We have been talking here for a while about the perils of automation. Yesterday a “rogue computer algorithm” almost crashed the whole stock market.
“The machines have taken over, right?” said Patrick Healy, the chief executive of the Issuer Advisory Group, a capital markets consulting firm. “When events like this happen they just reaffirm that these aren’t investors, these are traders.”
The errant trades began hitting exchanges almost as soon as the opening bell rang and came from a single New Jersey broker that specializes in computer-driven trading, the Knight Capital Group. Shares of more than 100 companies, including big names like Alcoa, Citigroup and Ford suddenly spiked up or down.
One has to ask the question of whether these “robots gone wild” are distorting the whole purpose of the capital markets to such an extent that we have to re-imagine the stock market.
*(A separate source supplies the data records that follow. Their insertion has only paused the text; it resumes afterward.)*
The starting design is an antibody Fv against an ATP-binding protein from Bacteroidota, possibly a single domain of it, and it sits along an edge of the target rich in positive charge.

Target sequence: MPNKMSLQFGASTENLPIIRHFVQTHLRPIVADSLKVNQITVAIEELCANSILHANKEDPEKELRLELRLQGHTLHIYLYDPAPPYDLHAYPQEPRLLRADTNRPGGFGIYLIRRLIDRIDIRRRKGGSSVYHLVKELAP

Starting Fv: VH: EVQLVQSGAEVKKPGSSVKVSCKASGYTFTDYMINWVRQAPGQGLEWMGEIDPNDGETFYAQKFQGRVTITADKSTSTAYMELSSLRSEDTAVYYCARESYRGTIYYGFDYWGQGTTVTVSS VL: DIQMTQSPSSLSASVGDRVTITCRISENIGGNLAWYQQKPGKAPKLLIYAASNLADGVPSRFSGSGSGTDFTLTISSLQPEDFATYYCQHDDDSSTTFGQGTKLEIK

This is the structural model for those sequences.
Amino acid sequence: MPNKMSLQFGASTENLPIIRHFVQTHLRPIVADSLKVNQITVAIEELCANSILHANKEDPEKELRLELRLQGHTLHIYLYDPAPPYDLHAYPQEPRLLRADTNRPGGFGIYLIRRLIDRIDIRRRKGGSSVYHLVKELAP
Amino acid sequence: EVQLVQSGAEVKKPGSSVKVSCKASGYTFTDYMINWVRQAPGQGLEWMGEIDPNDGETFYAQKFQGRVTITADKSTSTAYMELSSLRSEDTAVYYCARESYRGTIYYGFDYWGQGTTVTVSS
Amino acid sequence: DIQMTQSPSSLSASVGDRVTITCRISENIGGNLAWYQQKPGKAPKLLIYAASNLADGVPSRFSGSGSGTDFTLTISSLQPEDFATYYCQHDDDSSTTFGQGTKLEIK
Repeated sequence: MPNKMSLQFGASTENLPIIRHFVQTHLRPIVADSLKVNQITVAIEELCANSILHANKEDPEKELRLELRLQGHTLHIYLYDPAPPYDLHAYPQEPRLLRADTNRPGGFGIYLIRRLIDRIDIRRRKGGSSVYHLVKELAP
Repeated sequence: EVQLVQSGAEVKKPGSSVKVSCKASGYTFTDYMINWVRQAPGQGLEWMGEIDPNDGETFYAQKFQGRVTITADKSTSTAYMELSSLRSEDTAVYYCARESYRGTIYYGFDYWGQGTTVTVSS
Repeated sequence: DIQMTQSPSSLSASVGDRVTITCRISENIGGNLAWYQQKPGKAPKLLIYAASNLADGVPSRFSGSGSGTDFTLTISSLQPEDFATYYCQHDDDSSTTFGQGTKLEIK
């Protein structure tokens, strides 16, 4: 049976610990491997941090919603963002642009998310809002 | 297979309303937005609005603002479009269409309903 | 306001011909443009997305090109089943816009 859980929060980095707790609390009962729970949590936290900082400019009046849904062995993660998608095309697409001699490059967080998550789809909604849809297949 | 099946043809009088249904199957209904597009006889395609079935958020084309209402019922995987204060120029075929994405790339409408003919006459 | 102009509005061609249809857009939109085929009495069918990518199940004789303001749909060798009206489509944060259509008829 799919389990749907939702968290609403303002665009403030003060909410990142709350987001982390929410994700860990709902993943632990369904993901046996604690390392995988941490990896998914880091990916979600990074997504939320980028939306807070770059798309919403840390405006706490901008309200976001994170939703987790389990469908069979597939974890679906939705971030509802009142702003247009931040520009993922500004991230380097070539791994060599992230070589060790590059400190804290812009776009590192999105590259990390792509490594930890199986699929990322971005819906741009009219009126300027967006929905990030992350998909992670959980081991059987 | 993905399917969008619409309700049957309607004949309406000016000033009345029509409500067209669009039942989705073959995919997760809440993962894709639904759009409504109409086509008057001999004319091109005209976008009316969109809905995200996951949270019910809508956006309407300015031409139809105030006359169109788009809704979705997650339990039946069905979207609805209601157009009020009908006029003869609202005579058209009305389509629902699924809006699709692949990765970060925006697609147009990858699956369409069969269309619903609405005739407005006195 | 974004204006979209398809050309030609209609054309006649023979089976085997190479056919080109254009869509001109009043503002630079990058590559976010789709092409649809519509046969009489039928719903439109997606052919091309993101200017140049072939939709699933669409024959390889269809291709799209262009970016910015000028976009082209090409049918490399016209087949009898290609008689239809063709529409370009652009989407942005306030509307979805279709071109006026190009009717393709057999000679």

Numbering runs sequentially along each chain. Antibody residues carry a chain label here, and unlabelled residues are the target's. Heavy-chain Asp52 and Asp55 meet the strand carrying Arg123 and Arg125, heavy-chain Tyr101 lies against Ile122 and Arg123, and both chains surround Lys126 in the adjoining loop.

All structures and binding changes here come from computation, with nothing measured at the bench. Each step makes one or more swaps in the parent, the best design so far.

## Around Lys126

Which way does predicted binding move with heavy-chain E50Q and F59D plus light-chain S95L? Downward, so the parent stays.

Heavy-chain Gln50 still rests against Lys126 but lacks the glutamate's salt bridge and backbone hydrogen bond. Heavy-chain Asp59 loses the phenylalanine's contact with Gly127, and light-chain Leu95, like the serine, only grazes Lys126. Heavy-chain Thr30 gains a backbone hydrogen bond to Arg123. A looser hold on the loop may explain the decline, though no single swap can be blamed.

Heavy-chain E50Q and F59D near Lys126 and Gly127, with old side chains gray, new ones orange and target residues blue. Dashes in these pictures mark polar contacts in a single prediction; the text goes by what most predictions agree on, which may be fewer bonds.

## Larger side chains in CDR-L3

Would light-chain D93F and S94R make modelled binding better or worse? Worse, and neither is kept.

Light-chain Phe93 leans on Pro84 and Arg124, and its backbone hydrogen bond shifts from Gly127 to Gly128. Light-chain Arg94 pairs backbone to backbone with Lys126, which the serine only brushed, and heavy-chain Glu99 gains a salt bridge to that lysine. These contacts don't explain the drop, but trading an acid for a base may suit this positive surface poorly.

The first and most obvious move is to treat short term capital gains (stocks held less than one year) as ordinary income for tax purposes. I believe this would slow down the High Frequency trading, which has turned Wall Street into a casino that is unfriendly for long term investors.
Obviously the implications of “lights out algorithms” in many other fields are equally troubling. I have mentioned how ad networks are using algorithms to place ads on Pirate Networks in a way the advertiser never intended. Of course all of this bad conduct could be stopped. We just need to wake up before the computers start really causing havoc.